I was signing the receipt for my credit card purchase when
the clerk noticed that I had never signed my name on the
back of the credit card. She informed me that she could not
complete the transaction unless the card was signed. When
I asked why, she explained that it was necessary to compare
the signature on the credit card with the signature I just
signed on the receipt. So I signed the credit card in front
of her. She carefully compared that signature to the one I
signed on the receipt. As luck would have it, they matched.

ADVICE FOR "BOAJES"

An actual tip from page 16 of the HP "Environmental,
Health & Safety Handbook for Employees: "Blink your
eyelids periodically to lubricate your eyes."

"BOAJES" IN THE NEIGHBORHOOD

I live in a semi-rural area. We recently had a new neighbor
call the local town administrative office to request the
removal of the Deer Crossing sign on our road. The reason:
Many deer were being hit by cars and he no longer wanted
them to cross there.

"BOAJES" IN FOOD SERVICE

My daughter went to a local Taco Bell and ordered a taco.
She asked the individual behind the counter for "minimal
lettuce." He said he was sorry, but they only had iceberg.

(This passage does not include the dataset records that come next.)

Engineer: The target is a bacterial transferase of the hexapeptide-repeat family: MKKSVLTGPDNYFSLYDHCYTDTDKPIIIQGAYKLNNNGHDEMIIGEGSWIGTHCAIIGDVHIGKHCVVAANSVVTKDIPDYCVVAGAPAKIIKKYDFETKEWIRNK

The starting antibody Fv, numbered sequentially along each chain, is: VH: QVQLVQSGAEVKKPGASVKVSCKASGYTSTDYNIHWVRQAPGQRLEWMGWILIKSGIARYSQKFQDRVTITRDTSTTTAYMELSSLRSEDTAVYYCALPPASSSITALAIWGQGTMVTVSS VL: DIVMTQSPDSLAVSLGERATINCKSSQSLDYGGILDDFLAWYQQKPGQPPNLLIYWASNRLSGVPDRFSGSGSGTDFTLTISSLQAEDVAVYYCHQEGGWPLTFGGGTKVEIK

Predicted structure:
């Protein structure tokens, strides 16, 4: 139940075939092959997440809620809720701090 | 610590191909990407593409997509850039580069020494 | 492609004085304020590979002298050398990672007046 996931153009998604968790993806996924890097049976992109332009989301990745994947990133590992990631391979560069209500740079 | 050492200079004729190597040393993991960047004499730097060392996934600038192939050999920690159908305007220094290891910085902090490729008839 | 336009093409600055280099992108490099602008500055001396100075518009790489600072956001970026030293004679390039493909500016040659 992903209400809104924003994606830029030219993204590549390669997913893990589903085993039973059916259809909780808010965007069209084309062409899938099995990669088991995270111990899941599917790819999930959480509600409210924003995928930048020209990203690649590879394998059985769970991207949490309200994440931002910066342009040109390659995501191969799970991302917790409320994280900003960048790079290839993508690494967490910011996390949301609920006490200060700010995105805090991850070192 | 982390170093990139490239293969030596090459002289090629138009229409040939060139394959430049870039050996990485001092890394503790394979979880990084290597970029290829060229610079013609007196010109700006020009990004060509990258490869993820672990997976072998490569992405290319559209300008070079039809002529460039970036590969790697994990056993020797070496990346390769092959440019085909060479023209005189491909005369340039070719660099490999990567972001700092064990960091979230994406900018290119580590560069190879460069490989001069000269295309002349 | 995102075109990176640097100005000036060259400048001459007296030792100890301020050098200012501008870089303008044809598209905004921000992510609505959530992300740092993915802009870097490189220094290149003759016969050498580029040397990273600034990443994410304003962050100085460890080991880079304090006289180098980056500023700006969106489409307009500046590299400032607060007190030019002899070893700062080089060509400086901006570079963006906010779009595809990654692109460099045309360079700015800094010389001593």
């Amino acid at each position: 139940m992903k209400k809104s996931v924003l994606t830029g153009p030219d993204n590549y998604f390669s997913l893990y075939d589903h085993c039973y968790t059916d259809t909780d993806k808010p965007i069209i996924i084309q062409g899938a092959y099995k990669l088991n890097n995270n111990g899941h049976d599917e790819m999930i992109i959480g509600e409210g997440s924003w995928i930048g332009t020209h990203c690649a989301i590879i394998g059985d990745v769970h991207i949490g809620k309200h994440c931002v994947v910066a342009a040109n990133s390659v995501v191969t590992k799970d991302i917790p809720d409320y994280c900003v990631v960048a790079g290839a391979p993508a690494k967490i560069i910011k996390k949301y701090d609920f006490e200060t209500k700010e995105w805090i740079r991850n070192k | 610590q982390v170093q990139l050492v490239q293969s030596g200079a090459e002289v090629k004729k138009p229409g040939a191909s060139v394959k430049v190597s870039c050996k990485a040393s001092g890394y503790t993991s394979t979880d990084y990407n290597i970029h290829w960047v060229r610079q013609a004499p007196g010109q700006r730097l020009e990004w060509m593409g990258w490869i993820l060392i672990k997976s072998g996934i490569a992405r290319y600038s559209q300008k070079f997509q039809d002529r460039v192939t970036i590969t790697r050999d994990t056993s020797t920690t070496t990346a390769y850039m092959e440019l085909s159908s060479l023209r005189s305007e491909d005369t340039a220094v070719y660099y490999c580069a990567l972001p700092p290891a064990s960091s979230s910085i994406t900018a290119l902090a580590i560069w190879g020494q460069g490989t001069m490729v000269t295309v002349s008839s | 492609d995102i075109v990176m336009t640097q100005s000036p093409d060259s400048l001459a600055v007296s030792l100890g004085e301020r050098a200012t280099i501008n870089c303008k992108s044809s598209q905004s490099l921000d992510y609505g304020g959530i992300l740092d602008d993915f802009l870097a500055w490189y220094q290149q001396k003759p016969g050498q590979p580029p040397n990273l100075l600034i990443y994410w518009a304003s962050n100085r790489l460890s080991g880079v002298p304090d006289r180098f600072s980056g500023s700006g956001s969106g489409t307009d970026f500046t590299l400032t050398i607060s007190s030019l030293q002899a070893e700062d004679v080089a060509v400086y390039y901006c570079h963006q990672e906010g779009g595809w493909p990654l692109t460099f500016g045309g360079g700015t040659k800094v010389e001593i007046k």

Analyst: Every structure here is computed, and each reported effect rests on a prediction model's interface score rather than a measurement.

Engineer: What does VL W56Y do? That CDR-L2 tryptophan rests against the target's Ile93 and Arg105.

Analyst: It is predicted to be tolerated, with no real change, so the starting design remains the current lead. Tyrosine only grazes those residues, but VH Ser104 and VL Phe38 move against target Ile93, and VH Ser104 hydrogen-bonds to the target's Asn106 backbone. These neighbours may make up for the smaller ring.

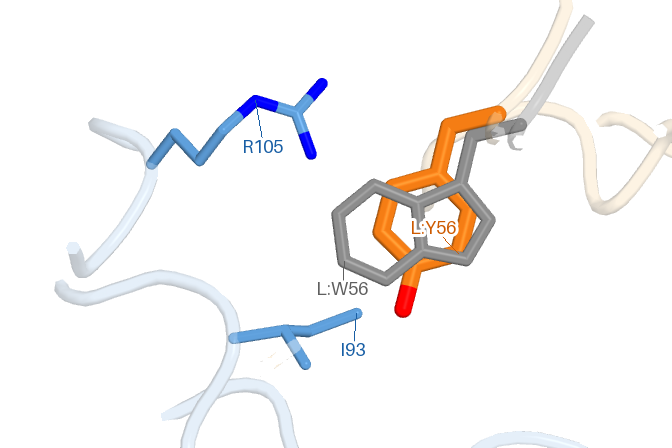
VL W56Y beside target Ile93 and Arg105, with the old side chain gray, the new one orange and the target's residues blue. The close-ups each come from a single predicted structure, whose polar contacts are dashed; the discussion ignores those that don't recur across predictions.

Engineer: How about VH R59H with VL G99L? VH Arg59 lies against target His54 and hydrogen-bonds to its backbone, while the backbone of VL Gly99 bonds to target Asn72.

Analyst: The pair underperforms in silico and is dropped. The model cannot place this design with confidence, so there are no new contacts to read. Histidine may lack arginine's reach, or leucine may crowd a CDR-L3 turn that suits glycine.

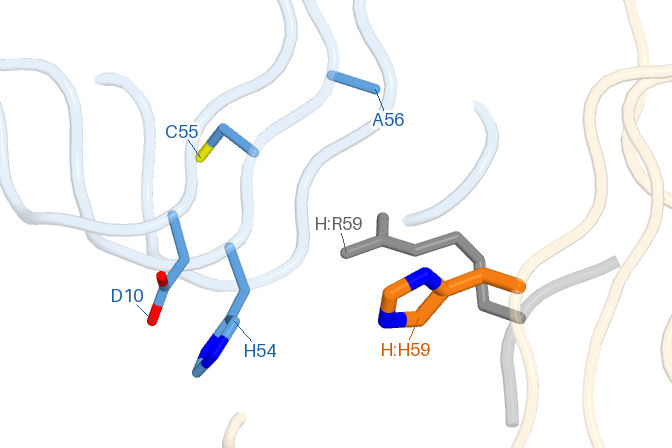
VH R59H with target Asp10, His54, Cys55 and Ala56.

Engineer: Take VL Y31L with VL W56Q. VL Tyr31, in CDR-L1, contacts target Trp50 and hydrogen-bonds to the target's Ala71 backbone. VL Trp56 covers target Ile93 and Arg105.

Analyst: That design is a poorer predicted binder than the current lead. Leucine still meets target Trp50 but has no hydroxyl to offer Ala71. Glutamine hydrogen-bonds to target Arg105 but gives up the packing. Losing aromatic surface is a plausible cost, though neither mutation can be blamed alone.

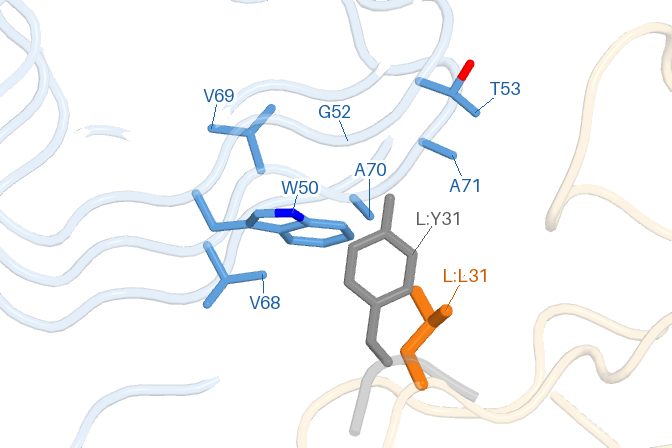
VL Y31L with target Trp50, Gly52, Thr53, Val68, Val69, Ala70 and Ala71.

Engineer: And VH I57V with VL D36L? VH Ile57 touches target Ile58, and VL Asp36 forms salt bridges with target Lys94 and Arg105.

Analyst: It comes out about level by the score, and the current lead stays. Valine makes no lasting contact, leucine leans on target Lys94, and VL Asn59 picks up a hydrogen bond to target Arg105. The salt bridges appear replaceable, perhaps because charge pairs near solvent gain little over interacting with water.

"BOAJ" SIGHTINGS Sighting #1:

The stoplight on the corner buzzes when it is safe to
cross the street.

I was crossing with an intellectually challenged co-worker
of mine, when he asked if I knew what the buzzer was for.
I explained that it signals to blind people when the light
is red. He responded, appalled, "What on earth are blind
people doing driving?"

Sighting #2:

I worked with an Individual who plugged his power strip
back into itself and for the life of him could not
understand why his system would not turn on.

Sighting #3:

When my wife and I arrived at an automobile dealership to
pick up our car, we were told that the keys had been
accidentally locked in it. We went to the service
department and found a mechanic working feverishly
to unlock the driver's side door. As I watched from the
passenger's side, I instinctively tried the door handle
and discovered it was open.

"Hey," I announced to the technician, "It's open!" "I know,"
answered the young man.- "I already got that side."